• _WORK ITEM_
From the listing below, output the lines between the one with "I32N and S30Q" and the one with "## Trial 10: S51P and P104Y", including those two, and nothing else. Pictures are not copied.

• _DATASET ENTRIES_
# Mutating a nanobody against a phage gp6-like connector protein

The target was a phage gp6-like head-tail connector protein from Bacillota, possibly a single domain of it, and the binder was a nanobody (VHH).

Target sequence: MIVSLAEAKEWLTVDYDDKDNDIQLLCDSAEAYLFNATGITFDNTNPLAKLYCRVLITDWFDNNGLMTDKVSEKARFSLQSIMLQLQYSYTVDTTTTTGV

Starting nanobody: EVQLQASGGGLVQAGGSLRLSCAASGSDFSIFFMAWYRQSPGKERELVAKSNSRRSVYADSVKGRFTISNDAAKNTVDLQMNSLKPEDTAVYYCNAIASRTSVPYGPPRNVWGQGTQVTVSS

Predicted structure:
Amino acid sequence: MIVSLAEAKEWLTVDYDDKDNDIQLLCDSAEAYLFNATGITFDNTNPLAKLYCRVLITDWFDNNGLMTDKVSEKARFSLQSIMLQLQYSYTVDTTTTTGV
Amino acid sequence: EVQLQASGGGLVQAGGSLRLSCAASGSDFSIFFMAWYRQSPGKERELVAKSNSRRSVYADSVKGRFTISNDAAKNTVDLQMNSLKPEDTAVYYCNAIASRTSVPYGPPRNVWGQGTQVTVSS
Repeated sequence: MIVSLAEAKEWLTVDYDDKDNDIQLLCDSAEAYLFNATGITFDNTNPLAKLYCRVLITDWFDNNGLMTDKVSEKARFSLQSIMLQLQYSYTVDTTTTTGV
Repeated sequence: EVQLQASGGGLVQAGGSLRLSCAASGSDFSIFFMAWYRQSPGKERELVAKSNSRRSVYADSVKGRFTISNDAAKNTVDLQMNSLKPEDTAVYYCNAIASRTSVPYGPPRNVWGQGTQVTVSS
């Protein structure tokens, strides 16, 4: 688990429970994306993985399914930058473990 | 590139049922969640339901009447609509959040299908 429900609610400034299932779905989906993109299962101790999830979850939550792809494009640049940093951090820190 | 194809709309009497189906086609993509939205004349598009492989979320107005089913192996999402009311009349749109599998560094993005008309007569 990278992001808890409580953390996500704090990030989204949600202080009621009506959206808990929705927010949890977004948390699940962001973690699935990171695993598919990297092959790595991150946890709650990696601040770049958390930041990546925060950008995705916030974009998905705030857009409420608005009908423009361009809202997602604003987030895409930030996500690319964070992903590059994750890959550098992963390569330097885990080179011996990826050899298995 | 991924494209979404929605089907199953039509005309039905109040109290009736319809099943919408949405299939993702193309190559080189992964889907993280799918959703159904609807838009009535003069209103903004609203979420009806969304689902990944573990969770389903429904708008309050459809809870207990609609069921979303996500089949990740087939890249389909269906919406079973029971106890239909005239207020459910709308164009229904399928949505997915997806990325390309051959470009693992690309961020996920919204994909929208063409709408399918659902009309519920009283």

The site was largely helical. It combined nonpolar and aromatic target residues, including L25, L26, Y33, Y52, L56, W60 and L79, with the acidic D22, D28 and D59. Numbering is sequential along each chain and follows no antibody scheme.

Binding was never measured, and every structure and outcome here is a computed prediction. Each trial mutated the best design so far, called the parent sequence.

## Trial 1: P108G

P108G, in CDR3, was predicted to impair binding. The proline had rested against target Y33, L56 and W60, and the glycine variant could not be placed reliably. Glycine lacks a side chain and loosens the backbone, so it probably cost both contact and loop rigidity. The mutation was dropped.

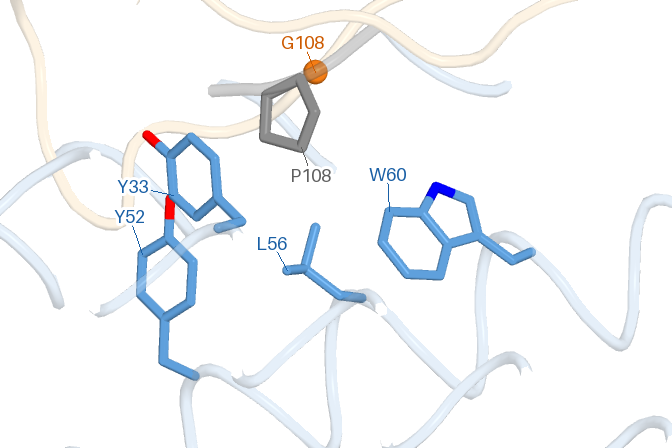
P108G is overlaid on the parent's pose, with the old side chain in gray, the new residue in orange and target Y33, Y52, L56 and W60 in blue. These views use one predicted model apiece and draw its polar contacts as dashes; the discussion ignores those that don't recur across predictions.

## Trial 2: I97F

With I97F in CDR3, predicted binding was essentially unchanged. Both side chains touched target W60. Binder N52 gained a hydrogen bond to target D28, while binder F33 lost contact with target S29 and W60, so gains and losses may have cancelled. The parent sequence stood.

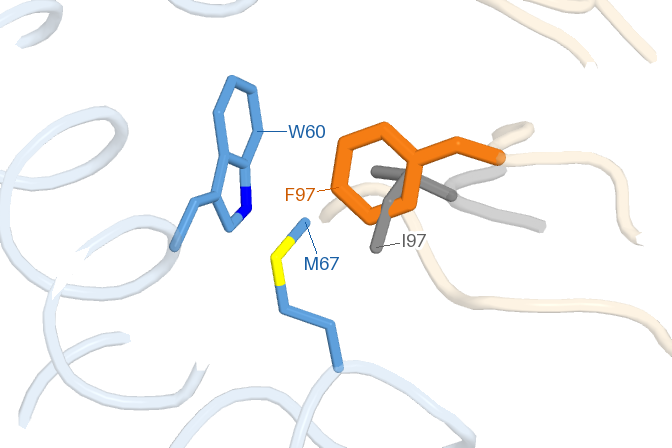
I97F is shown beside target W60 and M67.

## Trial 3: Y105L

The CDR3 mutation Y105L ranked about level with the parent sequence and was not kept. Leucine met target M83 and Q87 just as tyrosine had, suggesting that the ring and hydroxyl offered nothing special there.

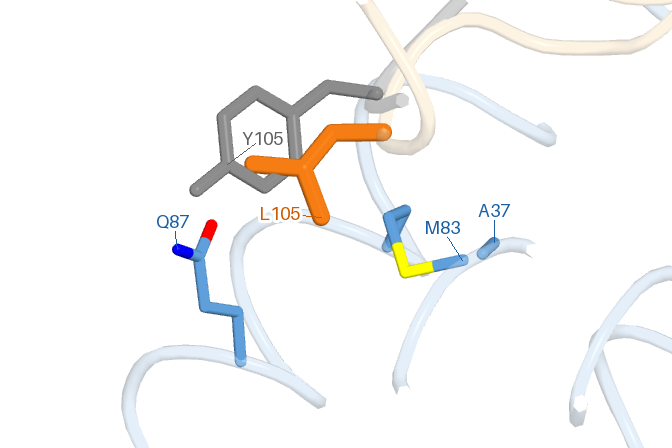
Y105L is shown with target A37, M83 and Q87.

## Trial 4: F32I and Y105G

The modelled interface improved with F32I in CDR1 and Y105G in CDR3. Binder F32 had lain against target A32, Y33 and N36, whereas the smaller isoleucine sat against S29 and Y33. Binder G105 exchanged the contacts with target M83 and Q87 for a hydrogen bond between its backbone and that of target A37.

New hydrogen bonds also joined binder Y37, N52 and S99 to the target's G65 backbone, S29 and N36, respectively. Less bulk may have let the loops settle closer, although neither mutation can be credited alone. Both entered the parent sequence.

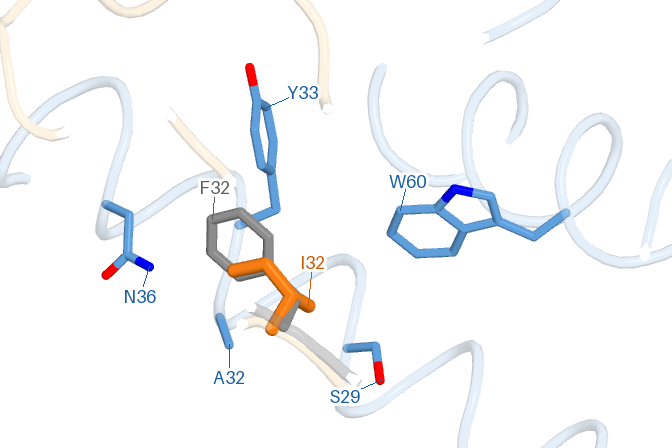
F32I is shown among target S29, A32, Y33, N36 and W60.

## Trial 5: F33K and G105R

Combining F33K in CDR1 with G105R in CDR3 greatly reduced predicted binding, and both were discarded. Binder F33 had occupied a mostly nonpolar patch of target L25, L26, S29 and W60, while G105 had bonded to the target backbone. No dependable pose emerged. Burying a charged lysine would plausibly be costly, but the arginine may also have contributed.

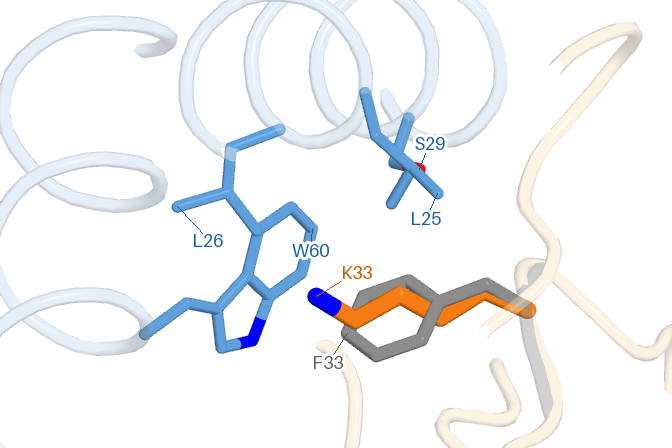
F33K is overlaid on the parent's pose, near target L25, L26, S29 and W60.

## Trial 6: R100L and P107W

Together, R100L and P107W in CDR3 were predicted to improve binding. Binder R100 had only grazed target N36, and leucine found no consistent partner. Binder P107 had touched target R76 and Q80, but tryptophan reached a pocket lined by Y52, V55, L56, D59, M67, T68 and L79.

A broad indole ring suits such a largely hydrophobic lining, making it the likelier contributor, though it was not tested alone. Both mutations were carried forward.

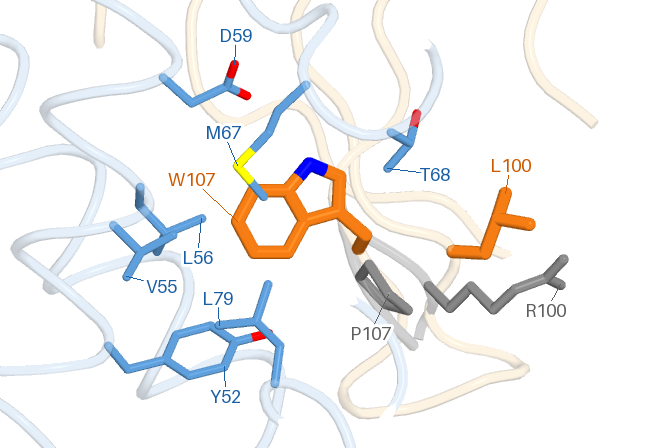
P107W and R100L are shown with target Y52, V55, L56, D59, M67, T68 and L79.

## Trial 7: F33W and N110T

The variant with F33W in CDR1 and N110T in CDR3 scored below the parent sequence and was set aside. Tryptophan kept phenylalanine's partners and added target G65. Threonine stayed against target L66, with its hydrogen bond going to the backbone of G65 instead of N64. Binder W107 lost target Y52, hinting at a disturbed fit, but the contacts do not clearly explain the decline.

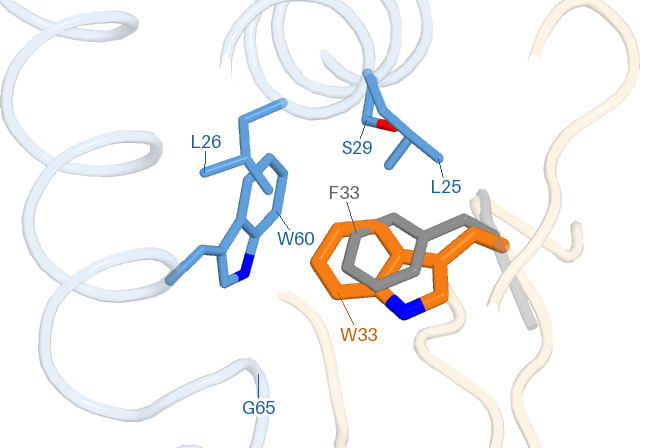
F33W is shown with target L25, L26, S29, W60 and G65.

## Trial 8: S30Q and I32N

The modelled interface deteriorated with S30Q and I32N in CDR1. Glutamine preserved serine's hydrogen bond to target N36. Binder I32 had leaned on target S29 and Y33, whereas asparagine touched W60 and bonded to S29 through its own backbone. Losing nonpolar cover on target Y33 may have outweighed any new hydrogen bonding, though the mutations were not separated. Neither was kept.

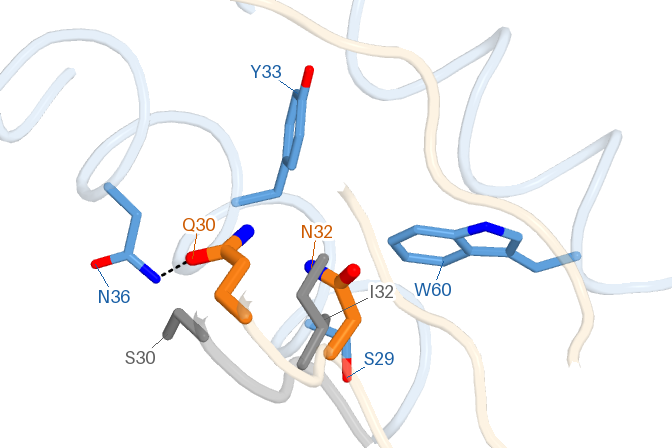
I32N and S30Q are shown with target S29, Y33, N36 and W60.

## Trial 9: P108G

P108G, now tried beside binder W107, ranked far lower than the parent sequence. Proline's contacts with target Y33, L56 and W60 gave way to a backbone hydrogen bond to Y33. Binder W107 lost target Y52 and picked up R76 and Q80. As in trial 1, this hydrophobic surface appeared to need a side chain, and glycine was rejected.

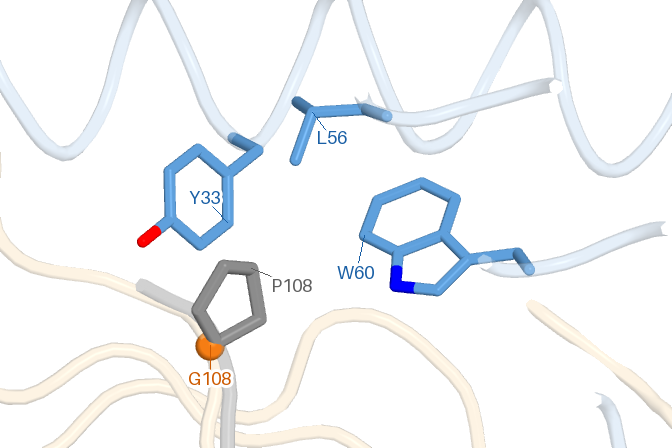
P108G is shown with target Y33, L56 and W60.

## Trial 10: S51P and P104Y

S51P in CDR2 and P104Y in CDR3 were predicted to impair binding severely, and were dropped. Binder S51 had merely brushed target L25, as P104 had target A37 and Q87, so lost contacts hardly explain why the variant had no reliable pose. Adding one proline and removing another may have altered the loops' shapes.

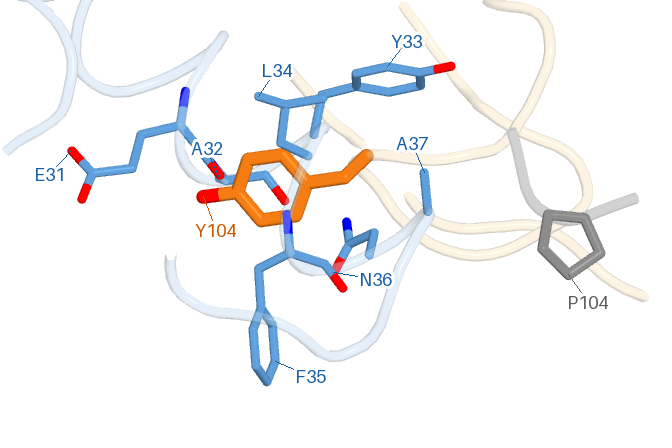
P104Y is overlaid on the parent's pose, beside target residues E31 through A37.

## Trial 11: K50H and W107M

• _FINISHED EXERCISE_
I32N and S30Q are shown with target S29, Y33, N36 and W60.

## Trial 9: P108G

P108G, now tried beside binder W107, ranked far lower than the parent sequence. Proline's contacts with target Y33, L56 and W60 gave way to a backbone hydrogen bond to Y33. Binder W107 lost target Y52 and picked up R76 and Q80. As in trial 1, this hydrophobic surface appeared to need a side chain, and glycine was rejected.

P108G is shown with target Y33, L56 and W60.

## Trial 10: S51P and P104Y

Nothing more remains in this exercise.